Глава двадцать третья
Эллиотт
Я застегнул куртку и сунул руки в карманы. Пламя костра поднималось над землей выше моей головы, и все же ледяной дождь не давал огню прогнать холод. К тому времени как мы с Сэмом приехали, все, кроме футболистов, уже напились, но и они усиленно прикладывались к бутылке с текилой.
Спасаясь от порывов ледяного ветра, я опустил голову и уткнулся подбородком в шерстяной ворот куртки. Сэм подпрыгивал на месте и размахивал руками, чтобы согреться.
– Пойду, попрошу Скотти нам налить. Он купил бутылку виски. Хочешь?
Я нахмурился.
– Это плохая идея. Я собираюсь вернуться в дом Кэтрин.
Сэм вытаращил глаза.
– Ты хочешь зайти внутрь?
– Я уже заходил к ней сегодня.
– И что по этому поводу думает ее мамаша? Мне казалось, она никого не впускает – ни родственников, ни гостей.
Я пожал плечами, буравя взглядом землю.
– Я забрался по решетке и влез в окно. Кэтрин не позволила мне остаться, сразу выпроводила.
– Ух ты. Так вы с ней поговорили по душам?
Я сдвинул брови.
– Не совсем. Все оказалось примерно так, как ты и говорил. Кэтрин не хочет, чтобы из-за нее я пропускал веселье. Сама она ни разу не была на вечеринке. Очевидно, она считает вечеринки чем-то чудесным и удивительным.

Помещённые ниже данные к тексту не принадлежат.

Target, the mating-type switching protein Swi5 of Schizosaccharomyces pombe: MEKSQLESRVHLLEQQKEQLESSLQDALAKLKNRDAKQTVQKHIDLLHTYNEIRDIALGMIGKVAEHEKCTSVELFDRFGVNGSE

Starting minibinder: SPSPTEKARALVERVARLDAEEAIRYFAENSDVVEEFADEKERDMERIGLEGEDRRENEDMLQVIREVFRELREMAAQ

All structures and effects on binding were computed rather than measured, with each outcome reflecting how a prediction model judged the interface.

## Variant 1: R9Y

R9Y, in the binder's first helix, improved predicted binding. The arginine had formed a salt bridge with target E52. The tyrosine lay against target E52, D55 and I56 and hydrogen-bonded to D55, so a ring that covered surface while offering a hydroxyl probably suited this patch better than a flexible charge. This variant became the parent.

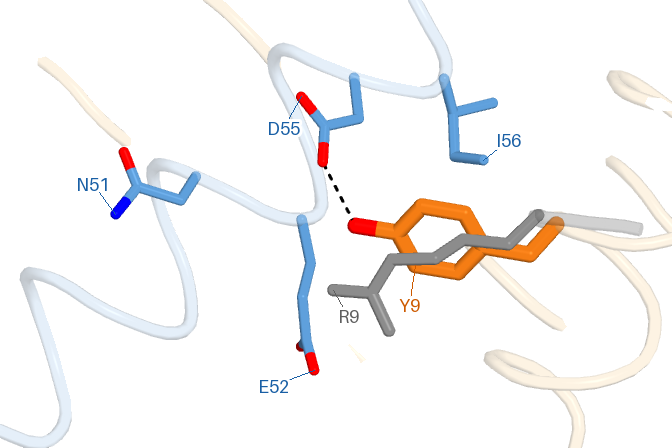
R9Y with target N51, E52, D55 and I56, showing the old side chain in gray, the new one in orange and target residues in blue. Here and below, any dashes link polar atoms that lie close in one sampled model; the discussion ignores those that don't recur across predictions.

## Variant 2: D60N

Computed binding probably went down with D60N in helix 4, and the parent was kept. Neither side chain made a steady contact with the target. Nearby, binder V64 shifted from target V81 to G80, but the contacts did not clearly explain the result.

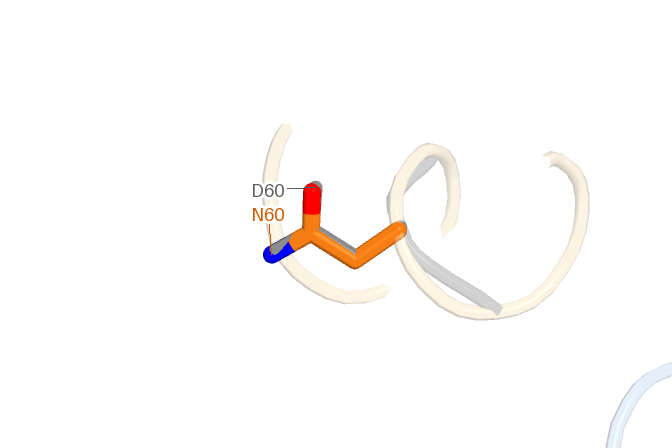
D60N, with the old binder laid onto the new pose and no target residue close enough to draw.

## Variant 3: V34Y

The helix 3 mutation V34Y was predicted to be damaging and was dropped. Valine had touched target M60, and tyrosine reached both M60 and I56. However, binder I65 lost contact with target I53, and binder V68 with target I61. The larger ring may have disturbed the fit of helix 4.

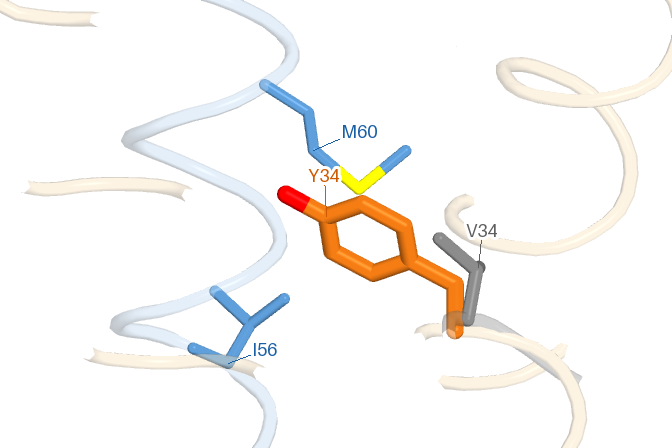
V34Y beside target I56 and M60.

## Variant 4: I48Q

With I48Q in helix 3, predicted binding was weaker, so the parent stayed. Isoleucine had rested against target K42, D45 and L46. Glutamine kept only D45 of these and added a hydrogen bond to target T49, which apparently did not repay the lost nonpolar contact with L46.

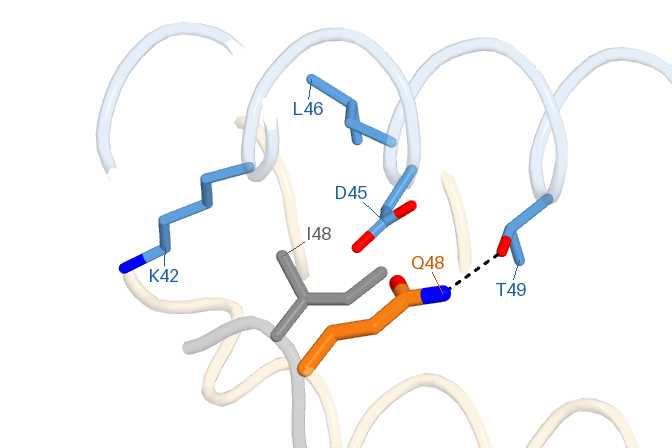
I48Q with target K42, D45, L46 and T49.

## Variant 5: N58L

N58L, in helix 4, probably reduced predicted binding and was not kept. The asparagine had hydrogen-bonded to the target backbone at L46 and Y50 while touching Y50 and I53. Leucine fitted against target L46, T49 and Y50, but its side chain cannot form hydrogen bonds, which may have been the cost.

Несколько старшеклассников стояли у костра и распевали какую-то песню, другие пили виски.
– Эллиотт, – сказала Татум, откидывая за спину намокшие волосы. – Не думала, что ты придешь.
– Я ненадолго, – ответил я, глядя на ребят у костра.
– Ты хотел выпить? Я подумала…
– Нет, спасибо. Мне нужно поговорить со Скотти, – заявил я и ушел, оставив Татум стоять рядом с Сэмом.
– Привет, – сказал я Скотти, хлопая его по плечу.
– А вот и именинник! – завопил тот. Литровая бутылка виски уже наполовину опустела. Скотти шатался, но весело скалился. – Хочешь глотнуть? Давайте выпьем! – он залпом осушил свой стакан.
– Нет уж, обойдусь, – ответил я.
Похоже, Скотти уже так разогрелся, что не чувствовал холода и стоял вдали от костра, а вот меня пробирала дрожь. Я попятился обратно к костру и натолкнулся на Круза Миллера – он держал за руку Минку.
– Смотри, куда прешь, Янгблад! – рявкнул Круз. Он был пьян, но не так сильно, как Скотти. Тот бросился между нами, словно боялся, что мы сейчас подеремся.
– Эй, эй, эй… Это же день рождения Эллиотта, – невнятно забормотал он. – Не цепляйся к нему в его же праздник.
– Где Кэтрин? – спросила Минка, самодовольно усмехаясь. – Неужели она не могла прийти? Ей что, нужно помыть туалеты или что-то в этом роде?